You might have an easier time drifting a game about imposing your will on a malleable world (e.g., Dogs in the Vineyard, Sorceror, or Misspent Youth) than drifting Masks.. Or grab a supers game that already highlights themes of family, like With Great Power.
No disrespect intended to Masks, I just worry that you’re trying to bend it into a shape it will resist.
Writing playbooks is a mug’s game. Don’t do it.
The only scenario where I’d use Masks to play adults is one where society still gets to tell you who you are – the X-Men leap to mind. Then as you advance you more firmly cement in your own mind what it means to be a mutant, etc.
I like the concepts at least.
Yeah, I shouldn’t have been so harsh. These seem like really good grownup superhero archetypes. You might go a bit farther using these as templates in a more traditional point-build system, or a Cortex system
I mean, the media judges the old as well as the young.

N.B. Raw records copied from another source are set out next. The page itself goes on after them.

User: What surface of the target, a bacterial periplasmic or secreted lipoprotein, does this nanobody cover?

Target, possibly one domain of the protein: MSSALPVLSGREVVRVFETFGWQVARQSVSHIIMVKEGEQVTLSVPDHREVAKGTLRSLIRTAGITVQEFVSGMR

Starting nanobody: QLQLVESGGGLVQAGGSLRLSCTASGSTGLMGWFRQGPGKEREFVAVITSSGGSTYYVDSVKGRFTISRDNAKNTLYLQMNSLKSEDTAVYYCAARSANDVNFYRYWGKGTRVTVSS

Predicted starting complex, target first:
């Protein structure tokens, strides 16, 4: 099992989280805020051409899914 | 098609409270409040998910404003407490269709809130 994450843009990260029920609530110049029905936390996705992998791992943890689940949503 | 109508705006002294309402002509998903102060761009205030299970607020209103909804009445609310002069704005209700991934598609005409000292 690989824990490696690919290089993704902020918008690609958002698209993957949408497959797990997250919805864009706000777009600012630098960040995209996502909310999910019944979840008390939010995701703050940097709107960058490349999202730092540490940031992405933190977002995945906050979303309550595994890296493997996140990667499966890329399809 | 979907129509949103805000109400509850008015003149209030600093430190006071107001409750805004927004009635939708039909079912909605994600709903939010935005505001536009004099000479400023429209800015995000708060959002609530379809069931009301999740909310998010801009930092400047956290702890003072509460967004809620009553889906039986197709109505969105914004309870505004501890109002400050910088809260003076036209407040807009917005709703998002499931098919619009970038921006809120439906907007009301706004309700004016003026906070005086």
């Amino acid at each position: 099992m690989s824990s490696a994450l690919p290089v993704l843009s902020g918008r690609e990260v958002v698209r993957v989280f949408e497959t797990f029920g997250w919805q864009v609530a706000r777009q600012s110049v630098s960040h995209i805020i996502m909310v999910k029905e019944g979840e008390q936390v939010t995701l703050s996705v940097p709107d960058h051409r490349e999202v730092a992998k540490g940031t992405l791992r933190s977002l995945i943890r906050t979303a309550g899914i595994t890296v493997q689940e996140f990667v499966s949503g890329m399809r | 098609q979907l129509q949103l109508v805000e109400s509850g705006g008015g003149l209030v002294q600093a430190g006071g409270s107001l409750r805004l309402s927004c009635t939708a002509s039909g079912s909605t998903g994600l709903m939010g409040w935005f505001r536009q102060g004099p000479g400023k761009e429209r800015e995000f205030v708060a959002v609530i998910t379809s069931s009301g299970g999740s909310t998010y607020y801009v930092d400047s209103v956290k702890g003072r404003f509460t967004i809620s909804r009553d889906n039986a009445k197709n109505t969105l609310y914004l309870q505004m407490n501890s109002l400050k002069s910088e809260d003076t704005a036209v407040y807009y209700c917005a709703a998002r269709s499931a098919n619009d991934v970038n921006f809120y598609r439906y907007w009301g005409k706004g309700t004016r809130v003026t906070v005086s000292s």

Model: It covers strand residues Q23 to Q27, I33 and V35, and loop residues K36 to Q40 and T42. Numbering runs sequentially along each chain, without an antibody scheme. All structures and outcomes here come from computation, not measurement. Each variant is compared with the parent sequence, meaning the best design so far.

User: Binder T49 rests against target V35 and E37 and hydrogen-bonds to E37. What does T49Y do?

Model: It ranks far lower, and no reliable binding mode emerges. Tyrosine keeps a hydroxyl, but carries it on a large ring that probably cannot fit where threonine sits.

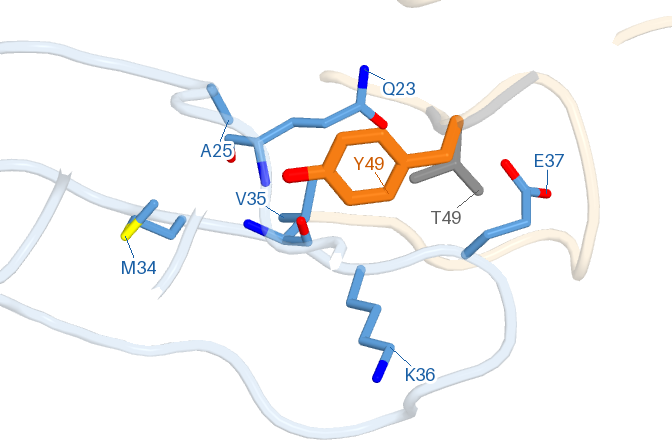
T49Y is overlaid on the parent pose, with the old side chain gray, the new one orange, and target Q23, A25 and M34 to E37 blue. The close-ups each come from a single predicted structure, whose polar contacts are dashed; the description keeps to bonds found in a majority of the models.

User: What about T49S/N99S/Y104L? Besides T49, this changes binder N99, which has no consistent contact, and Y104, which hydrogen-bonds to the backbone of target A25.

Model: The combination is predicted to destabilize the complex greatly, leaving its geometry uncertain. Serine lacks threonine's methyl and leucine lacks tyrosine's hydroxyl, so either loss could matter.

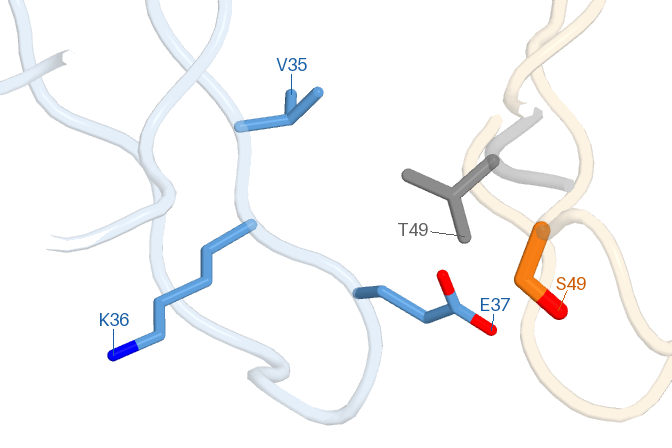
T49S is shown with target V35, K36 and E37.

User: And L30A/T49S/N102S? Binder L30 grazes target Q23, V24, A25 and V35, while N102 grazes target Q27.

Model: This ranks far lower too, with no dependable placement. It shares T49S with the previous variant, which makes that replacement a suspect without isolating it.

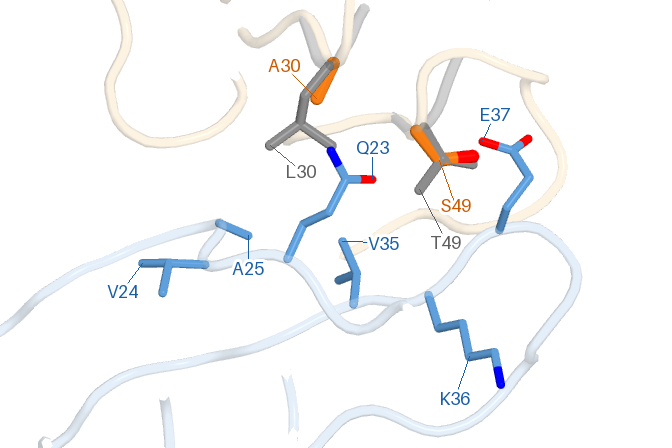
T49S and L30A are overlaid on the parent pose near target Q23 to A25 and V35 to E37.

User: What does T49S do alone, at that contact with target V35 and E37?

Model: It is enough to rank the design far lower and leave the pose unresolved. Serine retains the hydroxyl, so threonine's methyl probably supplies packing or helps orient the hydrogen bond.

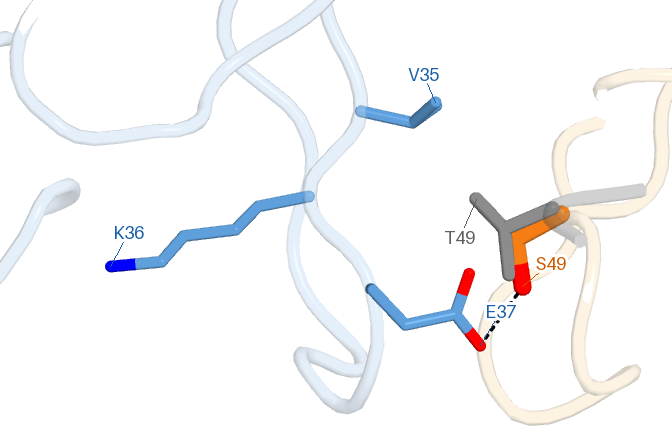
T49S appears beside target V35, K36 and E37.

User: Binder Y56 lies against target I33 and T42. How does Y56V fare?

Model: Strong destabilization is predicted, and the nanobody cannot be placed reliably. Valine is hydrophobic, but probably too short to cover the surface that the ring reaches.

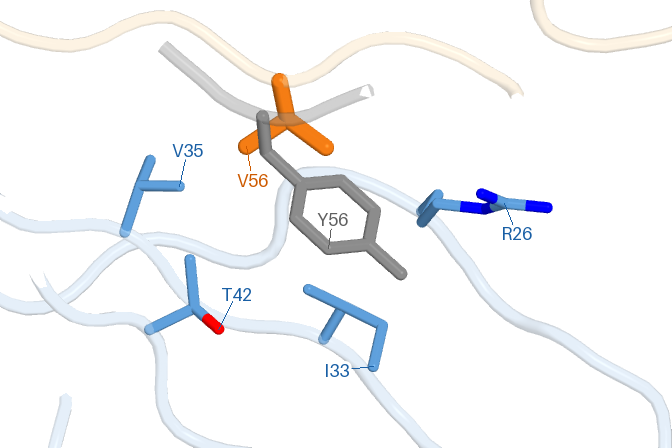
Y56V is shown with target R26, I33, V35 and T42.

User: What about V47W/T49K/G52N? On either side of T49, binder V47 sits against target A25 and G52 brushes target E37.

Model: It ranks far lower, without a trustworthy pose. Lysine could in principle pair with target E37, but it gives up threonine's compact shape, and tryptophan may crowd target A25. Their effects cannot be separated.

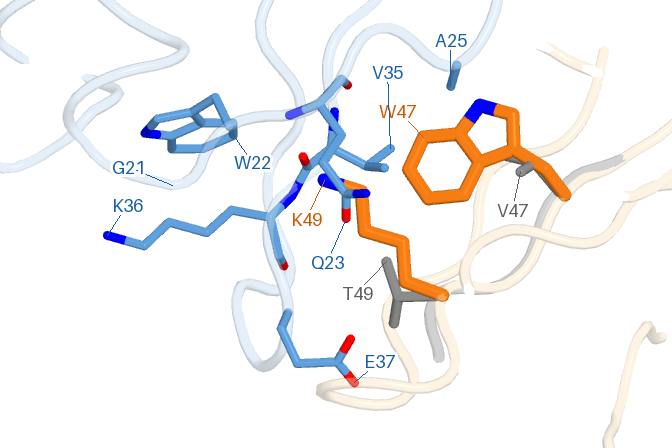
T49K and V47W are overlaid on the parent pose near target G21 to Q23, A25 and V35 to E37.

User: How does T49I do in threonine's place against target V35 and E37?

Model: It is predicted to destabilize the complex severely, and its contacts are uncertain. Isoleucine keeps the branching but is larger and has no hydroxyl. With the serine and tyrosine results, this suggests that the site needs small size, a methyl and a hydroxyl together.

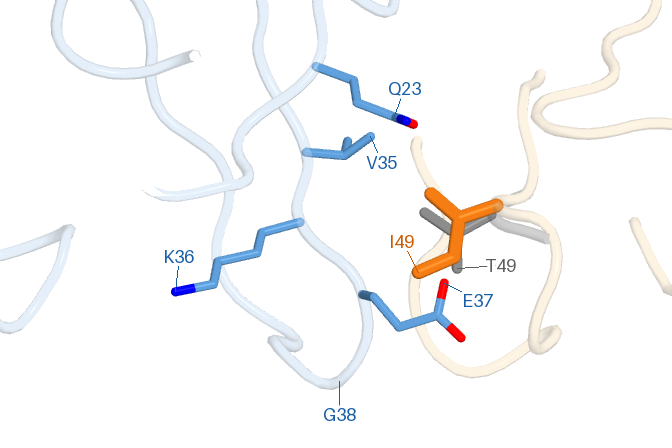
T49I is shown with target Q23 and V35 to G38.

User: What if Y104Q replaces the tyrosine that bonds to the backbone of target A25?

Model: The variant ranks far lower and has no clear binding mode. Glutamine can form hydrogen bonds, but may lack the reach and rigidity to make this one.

If you’re constantly being told to stop hero’ing (by your wards, your children, other heroes, the gov’t) it makes sense stats would move.
I like the idea of old hero trying to have a last Hurrah, while the young ones tells them to stay retired. “It’s a new world, you can’t understand it”, “This is not how we do things now!”, etc. Interesting concept. Capture old glory, at what costs, your old enemies are no longer, or they retired, how can you stay relevant in a world that no longer needs/wants you?
Maybe use something like a Morale stat?
Still thinking of how to handle it closer to Masks while perhaps drawing some from the games Tony mentioned.
The concept I am trying to put together is that the labels aren’t so much how you see yourself and how the world sees you. But how you see the world as a whole. Higher numbers being a more narrow-minded, know I’m right viewpoint.
Something Like:
Dangerous (The world is out to harm you and those you care about)
Unnatural (The world is meant to be another more ‘normal’ way)
Dependant (The world depends on those with Powers too much)
Weak (The world is incapable of being more than what it is)
Uninterested (The world just accepts the great without understanding the significant)
No room for a hero to think that the world is amazing, and people are capable of much more than they imagine? Thinking Captain America and Superman, in their roles as the moral beacons of their respective continuities.
Tony Lower-Basch So far everything is in a very embryonic form, but I do really enjoy hearing your thoughts on it. I’m (currently) thinking the focus of it being for more of a cynical stories of the sort where Superman is beginning to see that people depend on him too much, and how he reacts to that worldview (high Dependant label). Stories where Captain America thinks people are taking the progress that’s been made so far for granted and the world has started to stagnate because of it (Uninterested). Not sure what sort of Playbook those to would fit in right off. So far I do have an example of the mentor archetype (Batman dealing with some of the hard to handle robins), and The God (Dr. Manhattan being/seeing himself as perfect and humanity getting in its own way).
The choices you make with rhe moves should allow more freedom to handle how blind your hero is or isn’t to humanity’s capabilities.
So the intent is that the game forces the players to portray their characters as bitter and jaded, but they’re allowed to choose (to some extent) what flavor?
Tony Lower-Basch To a point, perhaps…. But maybe I am thinking too negatively and wanting them to fail. Perhaps flip what I said about higher score being more jaded, maybe it’s about avoiding that bitterness?
Tony Lower-Basch is right, but I don’t see a problem with that.
ALL superheroes are adolescent in important ways. They live in a constant soap-opera of worst enemies, best friends, jeopardised loves and changing lives – while trying to hold to the core of who they are.
“Growing old is mandatory. Growing up is optional.”
As long as characters are still prone to adjusting their self-image, I think Masks can be made to work.